Please reproduce the data below exactly, from the first line through the line containing "The starting design", and leave every later line out.
* * * * * * *
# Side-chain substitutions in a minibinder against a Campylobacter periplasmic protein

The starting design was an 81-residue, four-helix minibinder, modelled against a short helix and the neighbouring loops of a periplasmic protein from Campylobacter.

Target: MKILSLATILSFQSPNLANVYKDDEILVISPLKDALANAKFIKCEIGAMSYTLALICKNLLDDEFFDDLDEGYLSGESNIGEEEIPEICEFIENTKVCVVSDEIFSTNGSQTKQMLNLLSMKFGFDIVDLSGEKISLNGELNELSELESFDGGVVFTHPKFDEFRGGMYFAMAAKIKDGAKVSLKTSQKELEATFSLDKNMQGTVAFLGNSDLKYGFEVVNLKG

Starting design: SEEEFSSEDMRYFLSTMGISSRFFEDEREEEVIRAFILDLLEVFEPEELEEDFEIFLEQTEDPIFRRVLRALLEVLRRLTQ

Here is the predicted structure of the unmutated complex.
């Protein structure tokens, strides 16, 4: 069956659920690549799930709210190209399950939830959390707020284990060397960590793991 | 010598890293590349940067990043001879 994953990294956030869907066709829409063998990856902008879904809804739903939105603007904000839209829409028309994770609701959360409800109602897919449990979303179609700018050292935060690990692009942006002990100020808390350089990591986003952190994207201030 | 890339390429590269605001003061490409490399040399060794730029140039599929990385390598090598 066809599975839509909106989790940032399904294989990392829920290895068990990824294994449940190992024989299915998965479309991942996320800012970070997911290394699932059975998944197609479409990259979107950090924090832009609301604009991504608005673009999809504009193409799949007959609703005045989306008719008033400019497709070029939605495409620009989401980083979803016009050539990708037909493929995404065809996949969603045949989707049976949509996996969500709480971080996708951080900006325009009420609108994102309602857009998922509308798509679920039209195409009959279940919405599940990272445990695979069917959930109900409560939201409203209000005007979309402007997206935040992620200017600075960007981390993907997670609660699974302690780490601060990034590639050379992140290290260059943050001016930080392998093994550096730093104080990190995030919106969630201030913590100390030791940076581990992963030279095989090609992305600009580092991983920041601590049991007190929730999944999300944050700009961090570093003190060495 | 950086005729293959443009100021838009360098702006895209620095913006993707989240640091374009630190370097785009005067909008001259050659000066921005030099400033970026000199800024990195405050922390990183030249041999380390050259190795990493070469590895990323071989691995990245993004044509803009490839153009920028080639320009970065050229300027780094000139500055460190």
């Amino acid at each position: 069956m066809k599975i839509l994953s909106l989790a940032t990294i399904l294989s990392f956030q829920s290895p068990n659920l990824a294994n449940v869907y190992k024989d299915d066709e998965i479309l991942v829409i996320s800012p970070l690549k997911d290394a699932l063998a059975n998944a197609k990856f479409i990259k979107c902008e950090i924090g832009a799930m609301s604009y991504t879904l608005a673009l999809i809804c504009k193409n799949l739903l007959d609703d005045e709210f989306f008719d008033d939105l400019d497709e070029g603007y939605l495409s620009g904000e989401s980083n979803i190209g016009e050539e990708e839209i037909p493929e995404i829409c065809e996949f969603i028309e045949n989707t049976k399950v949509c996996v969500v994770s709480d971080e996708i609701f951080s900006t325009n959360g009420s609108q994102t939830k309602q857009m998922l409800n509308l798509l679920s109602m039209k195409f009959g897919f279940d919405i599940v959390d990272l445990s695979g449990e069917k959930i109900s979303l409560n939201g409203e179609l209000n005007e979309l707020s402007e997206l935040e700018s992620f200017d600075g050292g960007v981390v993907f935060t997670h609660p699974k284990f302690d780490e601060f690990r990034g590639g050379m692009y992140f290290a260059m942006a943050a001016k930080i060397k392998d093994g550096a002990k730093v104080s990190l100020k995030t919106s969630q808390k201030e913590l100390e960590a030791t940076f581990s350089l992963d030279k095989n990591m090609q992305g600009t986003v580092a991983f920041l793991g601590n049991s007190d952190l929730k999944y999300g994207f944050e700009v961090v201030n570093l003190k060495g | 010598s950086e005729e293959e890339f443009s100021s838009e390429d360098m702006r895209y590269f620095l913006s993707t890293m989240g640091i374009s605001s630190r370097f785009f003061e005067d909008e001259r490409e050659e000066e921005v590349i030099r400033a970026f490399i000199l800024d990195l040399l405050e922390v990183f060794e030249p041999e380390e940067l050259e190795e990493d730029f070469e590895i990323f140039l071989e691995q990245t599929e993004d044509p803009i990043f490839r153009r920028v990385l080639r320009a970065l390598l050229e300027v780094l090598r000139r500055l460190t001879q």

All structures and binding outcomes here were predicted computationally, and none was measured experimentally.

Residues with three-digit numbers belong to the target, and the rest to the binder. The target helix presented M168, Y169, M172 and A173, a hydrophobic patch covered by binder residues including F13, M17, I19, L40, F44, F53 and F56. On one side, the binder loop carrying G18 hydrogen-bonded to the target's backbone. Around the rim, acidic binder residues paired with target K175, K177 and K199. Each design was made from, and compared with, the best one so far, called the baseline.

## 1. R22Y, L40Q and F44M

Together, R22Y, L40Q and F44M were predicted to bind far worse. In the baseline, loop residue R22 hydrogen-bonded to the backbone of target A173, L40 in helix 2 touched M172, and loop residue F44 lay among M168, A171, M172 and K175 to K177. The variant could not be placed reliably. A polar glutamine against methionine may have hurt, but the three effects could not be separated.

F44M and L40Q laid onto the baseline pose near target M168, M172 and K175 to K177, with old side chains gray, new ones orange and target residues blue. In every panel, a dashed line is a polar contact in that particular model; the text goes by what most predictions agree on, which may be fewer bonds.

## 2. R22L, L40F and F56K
* * * * * * *
▶ **Answer box**
# Side-chain substitutions in a minibinder against a Campylobacter periplasmic protein

The starting design was an 81-residue, four-helix minibinder, modelled against a short helix and the neighbouring loops of a periplasmic protein from Campylobacter.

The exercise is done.